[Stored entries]

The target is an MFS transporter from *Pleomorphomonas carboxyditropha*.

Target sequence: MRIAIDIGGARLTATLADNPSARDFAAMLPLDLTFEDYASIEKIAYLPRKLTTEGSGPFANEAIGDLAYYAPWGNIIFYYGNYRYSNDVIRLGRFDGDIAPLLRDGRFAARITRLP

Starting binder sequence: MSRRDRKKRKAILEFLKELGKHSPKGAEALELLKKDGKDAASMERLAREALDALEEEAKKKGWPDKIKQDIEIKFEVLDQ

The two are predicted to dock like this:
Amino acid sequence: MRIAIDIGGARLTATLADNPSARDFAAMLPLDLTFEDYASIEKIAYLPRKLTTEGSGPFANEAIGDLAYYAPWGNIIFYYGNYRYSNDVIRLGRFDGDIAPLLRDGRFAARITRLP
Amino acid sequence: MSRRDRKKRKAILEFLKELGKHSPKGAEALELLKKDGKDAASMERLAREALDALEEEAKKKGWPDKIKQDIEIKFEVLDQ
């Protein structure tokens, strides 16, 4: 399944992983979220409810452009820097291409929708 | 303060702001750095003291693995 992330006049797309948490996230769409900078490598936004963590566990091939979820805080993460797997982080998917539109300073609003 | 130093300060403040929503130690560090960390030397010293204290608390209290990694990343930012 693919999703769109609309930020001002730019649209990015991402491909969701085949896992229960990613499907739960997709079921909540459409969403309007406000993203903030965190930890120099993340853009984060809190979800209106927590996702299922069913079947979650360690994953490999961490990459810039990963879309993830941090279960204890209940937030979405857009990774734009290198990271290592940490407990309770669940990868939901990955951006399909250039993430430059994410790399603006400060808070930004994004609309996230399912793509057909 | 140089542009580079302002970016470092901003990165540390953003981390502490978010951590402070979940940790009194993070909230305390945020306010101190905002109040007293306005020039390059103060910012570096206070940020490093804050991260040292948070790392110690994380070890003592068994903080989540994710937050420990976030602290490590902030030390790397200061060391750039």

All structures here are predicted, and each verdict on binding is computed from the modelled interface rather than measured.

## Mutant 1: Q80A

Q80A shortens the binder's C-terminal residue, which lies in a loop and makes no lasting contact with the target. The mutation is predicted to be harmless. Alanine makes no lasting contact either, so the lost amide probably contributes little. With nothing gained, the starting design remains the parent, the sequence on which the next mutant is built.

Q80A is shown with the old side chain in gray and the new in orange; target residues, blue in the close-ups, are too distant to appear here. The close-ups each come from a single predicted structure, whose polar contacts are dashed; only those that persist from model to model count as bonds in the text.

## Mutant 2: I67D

**EXERCISE OBJECTIVE:** All entries above are to be reproduced exactly.

**RESULT BELOW:**
The target is an MFS transporter from *Pleomorphomonas carboxyditropha*.

Target sequence: MRIAIDIGGARLTATLADNPSARDFAAMLPLDLTFEDYASIEKIAYLPRKLTTEGSGPFANEAIGDLAYYAPWGNIIFYYGNYRYSNDVIRLGRFDGDIAPLLRDGRFAARITRLP

Starting binder sequence: MSRRDRKKRKAILEFLKELGKHSPKGAEALELLKKDGKDAASMERLAREALDALEEEAKKKGWPDKIKQDIEIKFEVLDQ

The two are predicted to dock like this:
Amino acid sequence: MRIAIDIGGARLTATLADNPSARDFAAMLPLDLTFEDYASIEKIAYLPRKLTTEGSGPFANEAIGDLAYYAPWGNIIFYYGNYRYSNDVIRLGRFDGDIAPLLRDGRFAARITRLP
Amino acid sequence: MSRRDRKKRKAILEFLKELGKHSPKGAEALELLKKDGKDAASMERLAREALDALEEEAKKKGWPDKIKQDIEIKFEVLDQ
């Protein structure tokens, strides 16, 4: 399944992983979220409810452009820097291409929708 | 303060702001750095003291693995 992330006049797309948490996230769409900078490598936004963590566990091939979820805080993460797997982080998917539109300073609003 | 130093300060403040929503130690560090960390030397010293204290608390209290990694990343930012 693919999703769109609309930020001002730019649209990015991402491909969701085949896992229960990613499907739960997709079921909540459409969403309007406000993203903030965190930890120099993340853009984060809190979800209106927590996702299922069913079947979650360690994953490999961490990459810039990963879309993830941090279960204890209940937030979405857009990774734009290198990271290592940490407990309770669940990868939901990955951006399909250039993430430059994410790399603006400060808070930004994004609309996230399912793509057909 | 140089542009580079302002970016470092901003990165540390953003981390502490978010951590402070979940940790009194993070909230305390945020306010101190905002109040007293306005020039390059103060910012570096206070940020490093804050991260040292948070790392110690994380070890003592068994903080989540994710937050420990976030602290490590902030030390790397200061060391750039």

All structures here are predicted, and each verdict on binding is computed from the modelled interface rather than measured.

## Mutant 1: Q80A

Q80A shortens the binder's C-terminal residue, which lies in a loop and makes no lasting contact with the target. The mutation is predicted to be harmless. Alanine makes no lasting contact either, so the lost amide probably contributes little. With nothing gained, the starting design remains the parent, the sequence on which the next mutant is built.

Q80A is shown with the old side chain in gray and the new in orange; target residues, blue in the close-ups, are too distant to appear here. The close-ups each come from a single predicted structure, whose polar contacts are dashed; only those that persist from model to model count as bonds in the text.

## Mutant 2: I67D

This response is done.